Conversación en La Catedral es el reflejo de la expansión del autoritarismo, de las estructuras verticales de mando y, en contraposición, del esfuerzo por preservar el libre albedrío, temas retratados en La ciudad y los perros (1963), su primera novela, galardonada con el premio Biblioteca Breve de la editorial Seix Barral, que había seguido al celebrado debut de su libro de cuentos Los jefes (1959).

El autor partió de su propia experiencia como interno de un colegio militar, en el que estudió durante su adolescencia, para desarrollar el eje de su obra que tuvo también otros puntos altos. En Pantaleón y las visitadoras (1973) Vargas Llosa apela al absurdo para cuestionar el concepto de obediencia debida, tan consustancial al pensamiento militar. El capitán Pantoja recibe el encargo de crear un burdel en medio de la selva amazónica peruana como un aliviadero de los oficiales destacados en la zona. No solo la misión que fracasa, sino que Pantoja jamás se atreve a cuestionarlo porque con su educación renunció a su capacidad de cuestionar.

Vargas Llosa no tenía su novela de dictadores, como otros compañeros del boom —Gabriel García Márquez (El otoño del patriarca), Augusto Roa Bastos (Yo, el supremo)—, antecesores —Miguel Ángel Asturias (El señor presidente)— o predecesores —Tomás Eloy Martínez (La novela de Perón). En 2000 el escritor peruano publicó La fiesta del chivo, el retrato novelado del general Rafael “Chapita” Trujillo, en la voz de Urania, una de las hijas de un cercano colaborador del dictador de República Dominicana. El personaje retorna a la isla para ajustar cuentas con su pasado y repasar el sufrimiento de una sociedad que vivió durante tres décadas bajo la opresión de un caudillo excéntrico.

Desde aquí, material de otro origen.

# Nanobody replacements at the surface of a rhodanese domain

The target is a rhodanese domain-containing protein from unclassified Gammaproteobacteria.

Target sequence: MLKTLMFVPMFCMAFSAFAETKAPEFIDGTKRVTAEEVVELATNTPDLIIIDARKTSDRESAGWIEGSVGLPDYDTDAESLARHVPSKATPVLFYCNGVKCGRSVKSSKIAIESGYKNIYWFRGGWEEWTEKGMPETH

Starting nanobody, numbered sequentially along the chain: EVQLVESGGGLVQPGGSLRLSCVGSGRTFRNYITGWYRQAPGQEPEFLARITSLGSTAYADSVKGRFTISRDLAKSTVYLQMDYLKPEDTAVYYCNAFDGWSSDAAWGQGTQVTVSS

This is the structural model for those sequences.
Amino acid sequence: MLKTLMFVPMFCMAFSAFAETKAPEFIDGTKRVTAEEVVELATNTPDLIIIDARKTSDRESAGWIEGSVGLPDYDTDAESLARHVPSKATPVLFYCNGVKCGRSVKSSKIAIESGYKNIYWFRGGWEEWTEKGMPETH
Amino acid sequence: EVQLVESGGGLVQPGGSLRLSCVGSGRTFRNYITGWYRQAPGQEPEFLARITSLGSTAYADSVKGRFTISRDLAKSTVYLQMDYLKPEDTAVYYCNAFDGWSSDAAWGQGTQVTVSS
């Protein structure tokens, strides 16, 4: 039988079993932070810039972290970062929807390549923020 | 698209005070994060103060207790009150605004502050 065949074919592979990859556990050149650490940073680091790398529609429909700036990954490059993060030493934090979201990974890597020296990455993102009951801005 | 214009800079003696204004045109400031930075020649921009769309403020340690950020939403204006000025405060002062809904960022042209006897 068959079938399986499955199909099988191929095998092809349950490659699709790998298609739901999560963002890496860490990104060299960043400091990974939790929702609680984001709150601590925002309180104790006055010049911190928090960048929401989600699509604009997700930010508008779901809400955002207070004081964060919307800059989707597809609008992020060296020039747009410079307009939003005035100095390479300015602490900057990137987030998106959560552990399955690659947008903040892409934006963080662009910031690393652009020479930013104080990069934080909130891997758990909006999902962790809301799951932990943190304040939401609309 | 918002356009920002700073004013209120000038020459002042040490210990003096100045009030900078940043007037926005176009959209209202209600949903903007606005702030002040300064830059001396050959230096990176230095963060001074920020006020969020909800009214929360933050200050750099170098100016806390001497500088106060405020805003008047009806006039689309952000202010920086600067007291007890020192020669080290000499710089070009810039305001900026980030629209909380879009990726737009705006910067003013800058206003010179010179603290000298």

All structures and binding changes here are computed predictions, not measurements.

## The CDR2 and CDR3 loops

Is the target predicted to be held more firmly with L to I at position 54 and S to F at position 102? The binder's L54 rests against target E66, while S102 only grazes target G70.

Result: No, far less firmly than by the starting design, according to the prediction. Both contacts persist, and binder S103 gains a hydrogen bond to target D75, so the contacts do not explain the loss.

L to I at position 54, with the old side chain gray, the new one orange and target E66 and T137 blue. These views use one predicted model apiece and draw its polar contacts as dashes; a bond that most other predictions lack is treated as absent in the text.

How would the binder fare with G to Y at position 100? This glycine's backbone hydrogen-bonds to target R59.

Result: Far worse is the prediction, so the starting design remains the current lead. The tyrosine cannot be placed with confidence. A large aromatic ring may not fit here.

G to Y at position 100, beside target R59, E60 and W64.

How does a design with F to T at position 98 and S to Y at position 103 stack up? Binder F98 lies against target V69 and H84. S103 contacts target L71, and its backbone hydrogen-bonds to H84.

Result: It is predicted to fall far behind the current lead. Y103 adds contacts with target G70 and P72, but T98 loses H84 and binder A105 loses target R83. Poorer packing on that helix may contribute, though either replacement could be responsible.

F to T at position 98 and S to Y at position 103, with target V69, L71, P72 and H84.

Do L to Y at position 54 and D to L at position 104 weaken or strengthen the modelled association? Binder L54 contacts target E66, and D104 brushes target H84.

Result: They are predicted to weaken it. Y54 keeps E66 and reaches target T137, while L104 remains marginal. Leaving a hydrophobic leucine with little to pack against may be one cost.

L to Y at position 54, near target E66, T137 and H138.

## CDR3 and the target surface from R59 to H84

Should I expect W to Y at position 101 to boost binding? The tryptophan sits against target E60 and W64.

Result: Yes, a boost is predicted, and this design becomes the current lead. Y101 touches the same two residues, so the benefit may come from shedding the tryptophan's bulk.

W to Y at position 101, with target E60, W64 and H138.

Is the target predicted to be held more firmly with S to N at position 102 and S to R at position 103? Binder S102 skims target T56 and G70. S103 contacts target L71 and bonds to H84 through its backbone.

Todas esas ficciones del escritor peruano representan apenas una parte de la obra de un intelectual que no le rehuyó al debate y opinó con la misma libertad que profesaba en todas las tribunas que tuvo a disposición. Pero en las novelas siempre encontró el terreno para hablar con mayor amplitud de la libertad. Esa defensa a ultranza de la creación como el espacio para ajustar cuentas con la realidad quedó resumida en el discurso que concedió en ocasión de la entrega del Premio Nobel en diciembre de 2010. “Quienes dudan de que la literatura, además de sumirnos en el sueño de la belleza y la felicidad, nos alerta contra toda forma de opresión, pregúntense por qué todos los regímenes empeñados en controlar la conducta de los ciudadanos de la cuna a la tumba, la temen tanto que establecen sistemas de censura para reprimirla y vigilan con tanta suspicacia a los escritores independientes. Lo hacen porque saben el riesgo que corren dejando que la imaginación discurra por los libros, lo sediciosas que se vuelven las ficciones cuando el lector coteja la libertad que las hace posibles y que en ellas se ejerce, con el oscurantismo y el miedo que lo acechan en el mundo real. Lo quieran o no, lo sepan o no, los fabuladores, al inventar historias, propagan la insatisfacción, mostrando que el mundo está mal hecho, que la vida de fantasía es más rica que la de la rutina cotidiana. Esa comprobación, si echa raíces en la sensibilidad y la conciencia, vuelve a los ciudadanos más difíciles de manipular, de quienes quisieran hacerle creer que, entre barrotes, inquisidores y carceleros viven más seguros y mejor”.